Worthy goal, indeed, but you've yourself pointed out later in your mail
why this may not be possible for a compiler/assembler to guarantee safely
(in a sense that the programmer usually wants, anyway), even with the C
standard-blessed "volatile" type-qualifier, what with the *hardware*
optimizing memory accesses _independently_ at a granularity finer than
the "sequence points" understood by a compiler.

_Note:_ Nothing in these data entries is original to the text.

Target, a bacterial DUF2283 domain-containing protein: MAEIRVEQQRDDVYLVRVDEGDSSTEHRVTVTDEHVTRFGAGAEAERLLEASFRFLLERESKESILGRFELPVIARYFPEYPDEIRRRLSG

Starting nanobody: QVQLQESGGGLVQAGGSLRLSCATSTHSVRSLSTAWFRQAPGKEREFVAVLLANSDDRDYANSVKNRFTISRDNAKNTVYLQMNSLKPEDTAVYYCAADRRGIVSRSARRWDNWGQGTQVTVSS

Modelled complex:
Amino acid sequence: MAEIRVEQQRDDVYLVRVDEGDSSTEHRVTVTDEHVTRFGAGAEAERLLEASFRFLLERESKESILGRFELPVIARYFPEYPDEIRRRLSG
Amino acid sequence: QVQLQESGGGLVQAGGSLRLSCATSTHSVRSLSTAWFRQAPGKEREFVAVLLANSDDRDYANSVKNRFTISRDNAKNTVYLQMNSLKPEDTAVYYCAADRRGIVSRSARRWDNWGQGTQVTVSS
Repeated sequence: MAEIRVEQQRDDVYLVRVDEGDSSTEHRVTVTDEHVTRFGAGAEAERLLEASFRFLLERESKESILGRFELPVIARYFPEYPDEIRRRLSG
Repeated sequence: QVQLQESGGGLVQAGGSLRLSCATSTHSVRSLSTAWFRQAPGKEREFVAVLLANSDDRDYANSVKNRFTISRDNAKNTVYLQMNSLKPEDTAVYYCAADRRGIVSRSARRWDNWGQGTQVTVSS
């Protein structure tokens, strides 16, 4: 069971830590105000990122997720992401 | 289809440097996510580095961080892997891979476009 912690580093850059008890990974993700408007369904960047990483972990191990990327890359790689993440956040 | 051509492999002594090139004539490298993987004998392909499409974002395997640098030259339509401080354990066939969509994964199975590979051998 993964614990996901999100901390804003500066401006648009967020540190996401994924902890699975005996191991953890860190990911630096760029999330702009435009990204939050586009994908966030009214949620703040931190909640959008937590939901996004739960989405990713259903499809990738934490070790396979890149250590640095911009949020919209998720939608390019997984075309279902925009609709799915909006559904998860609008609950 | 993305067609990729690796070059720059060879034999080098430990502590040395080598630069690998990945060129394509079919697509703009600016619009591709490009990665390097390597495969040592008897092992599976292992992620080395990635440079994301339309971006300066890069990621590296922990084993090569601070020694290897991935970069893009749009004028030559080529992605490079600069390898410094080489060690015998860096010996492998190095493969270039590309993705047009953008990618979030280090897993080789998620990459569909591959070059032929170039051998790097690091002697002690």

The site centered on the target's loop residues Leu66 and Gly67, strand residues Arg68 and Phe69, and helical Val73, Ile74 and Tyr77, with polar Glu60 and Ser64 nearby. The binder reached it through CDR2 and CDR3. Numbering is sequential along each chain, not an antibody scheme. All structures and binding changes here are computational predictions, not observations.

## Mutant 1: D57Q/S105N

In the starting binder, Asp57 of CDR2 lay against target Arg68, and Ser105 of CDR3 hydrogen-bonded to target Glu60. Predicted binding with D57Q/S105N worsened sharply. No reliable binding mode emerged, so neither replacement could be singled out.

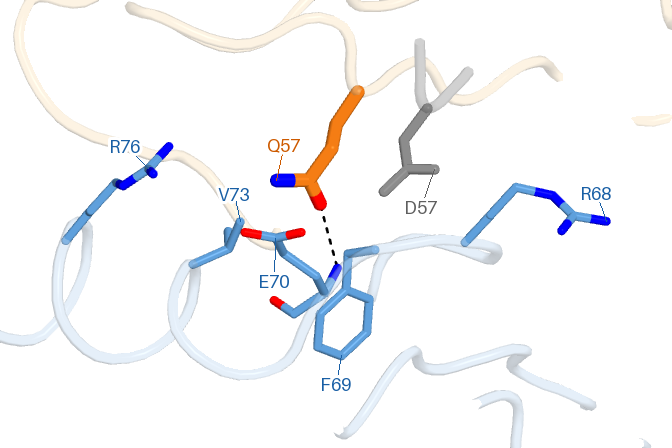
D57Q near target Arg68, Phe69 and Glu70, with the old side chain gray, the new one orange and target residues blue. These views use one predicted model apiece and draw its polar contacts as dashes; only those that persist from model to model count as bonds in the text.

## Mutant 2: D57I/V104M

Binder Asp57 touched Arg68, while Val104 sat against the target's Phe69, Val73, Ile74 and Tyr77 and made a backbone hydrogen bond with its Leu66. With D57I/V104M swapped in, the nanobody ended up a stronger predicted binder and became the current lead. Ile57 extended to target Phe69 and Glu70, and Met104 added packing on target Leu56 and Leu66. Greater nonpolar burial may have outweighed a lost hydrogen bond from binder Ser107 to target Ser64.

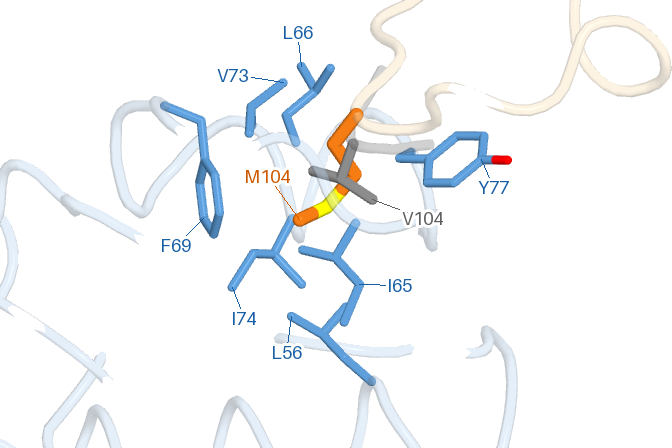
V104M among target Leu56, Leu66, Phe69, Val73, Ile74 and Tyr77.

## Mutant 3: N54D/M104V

9 Alternatively, an implementation might perform various optimizations
within each translation unit, such that the actual semantics would agree
with the abstract semantics only when making function calls across
translation unit boundaries. In such an implementation, at the time of each
function entry and function return where the calling function and the
called function are in different translation units, the values of all
externally linked objects and of all objects accessible via pointers
therein would agree with the abstract semantics. Furthermore, at the time
of each such function entry the values of the parameters of the called
function and of all objects accessible via pointers therein would agree
with the abstract semantics. In this type of implementation, objects
referred to by interrupt service routines activated by the signal function
would require explicit specification of volatile storage, as well as other
implementation-defined restrictions.
6.7.3 Type qualifiers
6 An object that has volatile-qualified type may be modified in ways unknown
to the implementation or have other unknown side effects. Therefore any
expression referring to such an object shall be evaluated strictly according
to the rules of the abstract machine, as described in 5.1.2.3. Furthermore,
at every sequence point the value last stored in the object shall agree with
that prescribed by the abstract machine, except as modified by the unknown
factors mentioned previously.114) What constitutes an access to an object
that has volatile-qualified type is implementation-defined.

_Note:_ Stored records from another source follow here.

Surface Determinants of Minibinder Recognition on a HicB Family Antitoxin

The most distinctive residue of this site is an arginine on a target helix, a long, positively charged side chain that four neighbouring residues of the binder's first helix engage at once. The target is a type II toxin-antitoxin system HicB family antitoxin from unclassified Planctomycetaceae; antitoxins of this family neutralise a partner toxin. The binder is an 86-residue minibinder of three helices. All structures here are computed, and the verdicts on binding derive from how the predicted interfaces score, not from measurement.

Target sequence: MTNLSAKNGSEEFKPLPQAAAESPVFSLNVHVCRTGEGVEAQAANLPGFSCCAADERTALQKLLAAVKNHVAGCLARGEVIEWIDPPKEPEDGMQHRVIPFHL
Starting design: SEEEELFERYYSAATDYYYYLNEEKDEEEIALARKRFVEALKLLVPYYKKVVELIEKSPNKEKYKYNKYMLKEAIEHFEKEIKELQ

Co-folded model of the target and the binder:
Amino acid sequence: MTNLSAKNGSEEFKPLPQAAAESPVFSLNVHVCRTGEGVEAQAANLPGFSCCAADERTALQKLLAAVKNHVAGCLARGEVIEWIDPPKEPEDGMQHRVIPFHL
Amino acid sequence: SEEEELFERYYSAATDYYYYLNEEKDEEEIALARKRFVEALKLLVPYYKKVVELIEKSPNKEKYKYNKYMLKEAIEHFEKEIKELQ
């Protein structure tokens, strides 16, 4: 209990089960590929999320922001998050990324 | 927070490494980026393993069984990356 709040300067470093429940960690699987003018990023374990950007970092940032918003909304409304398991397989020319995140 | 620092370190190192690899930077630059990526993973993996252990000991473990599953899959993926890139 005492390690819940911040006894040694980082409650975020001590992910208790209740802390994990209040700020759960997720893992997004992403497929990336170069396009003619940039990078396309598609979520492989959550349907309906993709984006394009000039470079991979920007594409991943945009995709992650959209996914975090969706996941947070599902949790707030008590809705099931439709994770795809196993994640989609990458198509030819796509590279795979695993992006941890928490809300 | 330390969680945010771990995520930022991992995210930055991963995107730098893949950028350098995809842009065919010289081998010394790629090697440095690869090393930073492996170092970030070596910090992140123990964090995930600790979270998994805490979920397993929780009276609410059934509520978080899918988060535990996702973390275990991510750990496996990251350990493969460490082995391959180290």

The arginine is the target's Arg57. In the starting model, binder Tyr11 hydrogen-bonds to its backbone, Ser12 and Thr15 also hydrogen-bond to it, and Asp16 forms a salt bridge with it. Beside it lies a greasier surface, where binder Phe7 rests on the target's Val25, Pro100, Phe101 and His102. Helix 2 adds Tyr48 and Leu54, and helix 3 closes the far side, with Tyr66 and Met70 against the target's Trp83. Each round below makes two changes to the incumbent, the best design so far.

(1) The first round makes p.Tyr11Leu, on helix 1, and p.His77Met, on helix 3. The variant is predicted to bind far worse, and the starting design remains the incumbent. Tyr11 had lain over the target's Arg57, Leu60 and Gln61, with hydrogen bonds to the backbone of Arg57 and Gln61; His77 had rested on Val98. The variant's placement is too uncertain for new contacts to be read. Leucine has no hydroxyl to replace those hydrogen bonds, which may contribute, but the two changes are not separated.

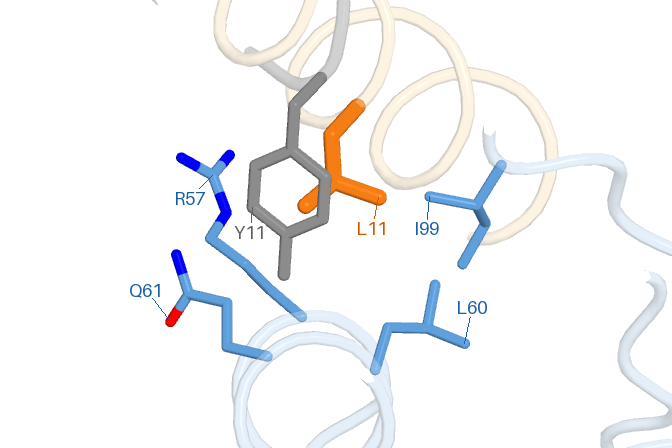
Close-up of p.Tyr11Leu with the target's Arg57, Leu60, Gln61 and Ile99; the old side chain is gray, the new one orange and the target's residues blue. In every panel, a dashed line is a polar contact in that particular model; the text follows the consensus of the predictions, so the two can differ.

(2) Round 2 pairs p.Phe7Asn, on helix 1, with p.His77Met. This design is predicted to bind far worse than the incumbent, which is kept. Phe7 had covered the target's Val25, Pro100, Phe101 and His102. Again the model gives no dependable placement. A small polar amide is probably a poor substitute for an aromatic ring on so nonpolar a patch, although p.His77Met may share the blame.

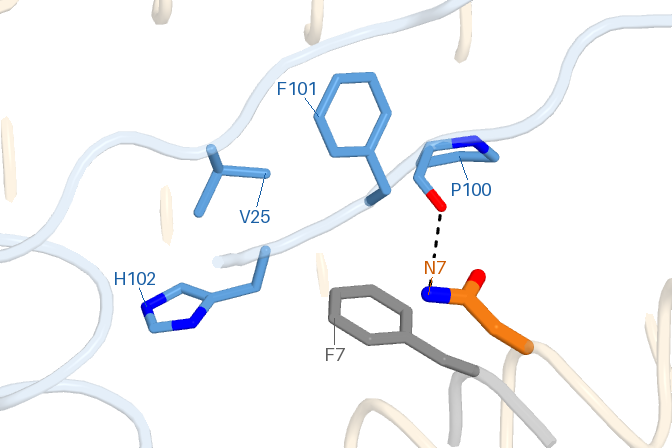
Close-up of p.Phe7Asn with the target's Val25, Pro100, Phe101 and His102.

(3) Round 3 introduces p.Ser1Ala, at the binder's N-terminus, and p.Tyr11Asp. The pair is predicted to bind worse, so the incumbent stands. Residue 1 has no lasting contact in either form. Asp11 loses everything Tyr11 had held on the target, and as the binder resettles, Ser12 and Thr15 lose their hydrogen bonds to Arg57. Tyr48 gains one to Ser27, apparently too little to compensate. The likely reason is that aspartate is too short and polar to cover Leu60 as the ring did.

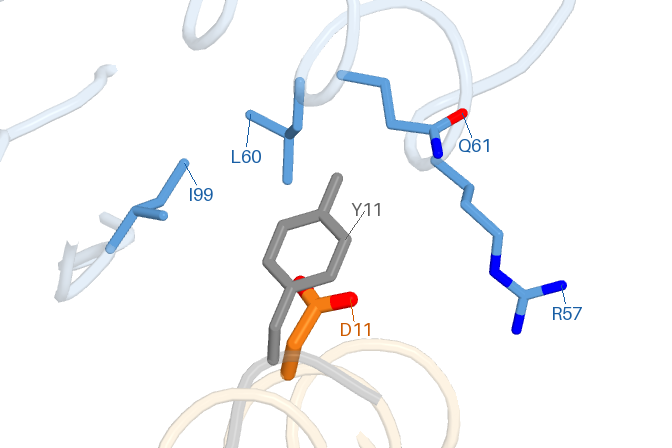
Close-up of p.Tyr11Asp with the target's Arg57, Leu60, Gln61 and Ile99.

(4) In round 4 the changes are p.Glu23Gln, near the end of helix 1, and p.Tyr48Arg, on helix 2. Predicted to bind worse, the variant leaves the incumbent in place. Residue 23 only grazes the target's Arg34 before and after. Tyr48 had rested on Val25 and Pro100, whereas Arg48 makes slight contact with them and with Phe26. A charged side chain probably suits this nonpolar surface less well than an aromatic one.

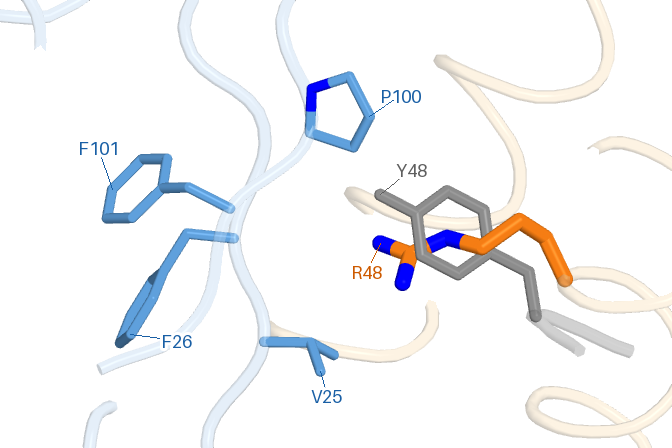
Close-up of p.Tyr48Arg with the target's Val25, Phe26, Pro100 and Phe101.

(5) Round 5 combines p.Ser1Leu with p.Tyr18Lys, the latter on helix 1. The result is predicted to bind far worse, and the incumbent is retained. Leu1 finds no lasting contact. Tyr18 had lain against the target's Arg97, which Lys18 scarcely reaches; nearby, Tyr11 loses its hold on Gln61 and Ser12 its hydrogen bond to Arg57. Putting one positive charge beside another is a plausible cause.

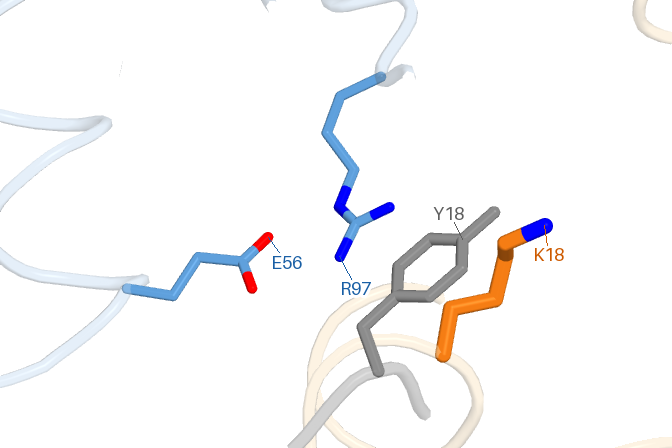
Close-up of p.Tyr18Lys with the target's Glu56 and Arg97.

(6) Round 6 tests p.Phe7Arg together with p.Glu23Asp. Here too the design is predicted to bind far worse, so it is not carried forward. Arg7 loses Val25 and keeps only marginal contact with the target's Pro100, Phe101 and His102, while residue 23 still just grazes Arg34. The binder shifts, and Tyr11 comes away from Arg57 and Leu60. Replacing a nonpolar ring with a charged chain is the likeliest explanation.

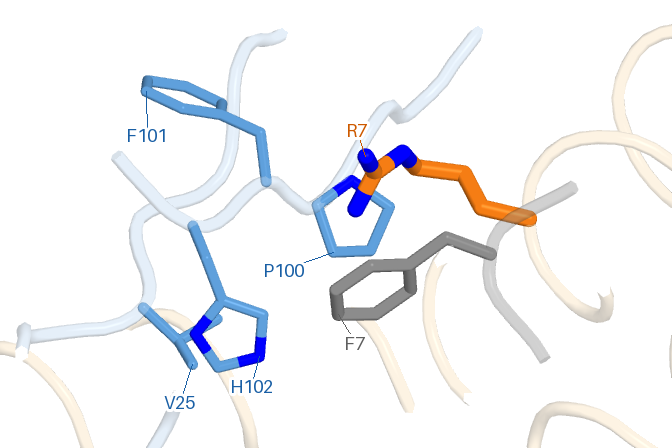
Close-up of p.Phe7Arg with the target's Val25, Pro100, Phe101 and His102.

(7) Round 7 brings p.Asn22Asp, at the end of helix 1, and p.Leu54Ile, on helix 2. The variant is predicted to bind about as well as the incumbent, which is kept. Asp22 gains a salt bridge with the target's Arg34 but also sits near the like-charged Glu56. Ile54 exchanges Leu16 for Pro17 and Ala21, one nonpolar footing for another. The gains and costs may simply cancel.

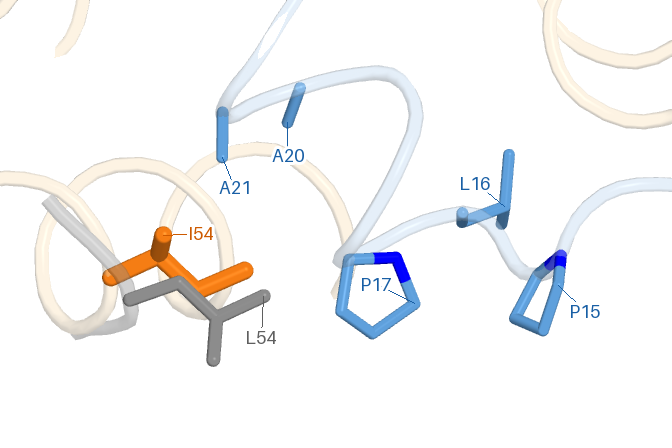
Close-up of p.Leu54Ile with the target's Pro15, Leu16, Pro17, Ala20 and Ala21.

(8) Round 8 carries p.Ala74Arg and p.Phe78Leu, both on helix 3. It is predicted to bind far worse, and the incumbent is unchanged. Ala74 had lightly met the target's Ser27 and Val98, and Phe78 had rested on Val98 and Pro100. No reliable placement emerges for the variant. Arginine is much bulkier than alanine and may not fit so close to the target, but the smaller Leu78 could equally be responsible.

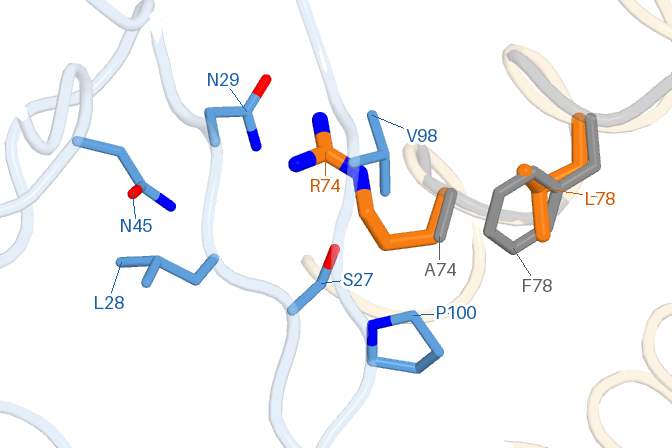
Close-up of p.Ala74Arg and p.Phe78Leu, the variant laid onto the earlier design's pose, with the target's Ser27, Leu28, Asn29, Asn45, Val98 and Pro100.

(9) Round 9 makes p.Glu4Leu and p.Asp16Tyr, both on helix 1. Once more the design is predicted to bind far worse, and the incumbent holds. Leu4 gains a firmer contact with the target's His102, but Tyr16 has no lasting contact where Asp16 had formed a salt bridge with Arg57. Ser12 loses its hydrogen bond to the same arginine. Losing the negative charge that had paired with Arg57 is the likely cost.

The way I read it, "What constitutes an access to an object that has
volatile-qualified type is implementation-defined" is the standard's way
of saying: "All bets are off." Actually I wonder how the various _compiler
implementations_ read this clause (and whether *all* of them read it
consistently and equally, which is what a portable codebase probably
wants), because _their_ interpretation of this clause is more important
than mine, after all. But I don't really see how generic C code that uses
"volatile" can also claim dialect-independence.
So, IMO, the trouble with the volatile type-qualifier is that it is (what
should have been defined as in the first place, and what is in effect)
a _compiler extension_ *masquerading* as a _language keyword_.
*Unfortunately* (the trouble with C itself, is that a *committee* has made
it into ... something ... that it should not have made it into) -- anyway,
unfortunately C took it upon itself to solve a problem that it did not
have (and does not even bring about) in the first place: and the
half-hearted (or vague, call it what you will) attempt _then_ ends up
being a problem -- by making people _feel_ as if they are doing things
right, when that is probably not the case.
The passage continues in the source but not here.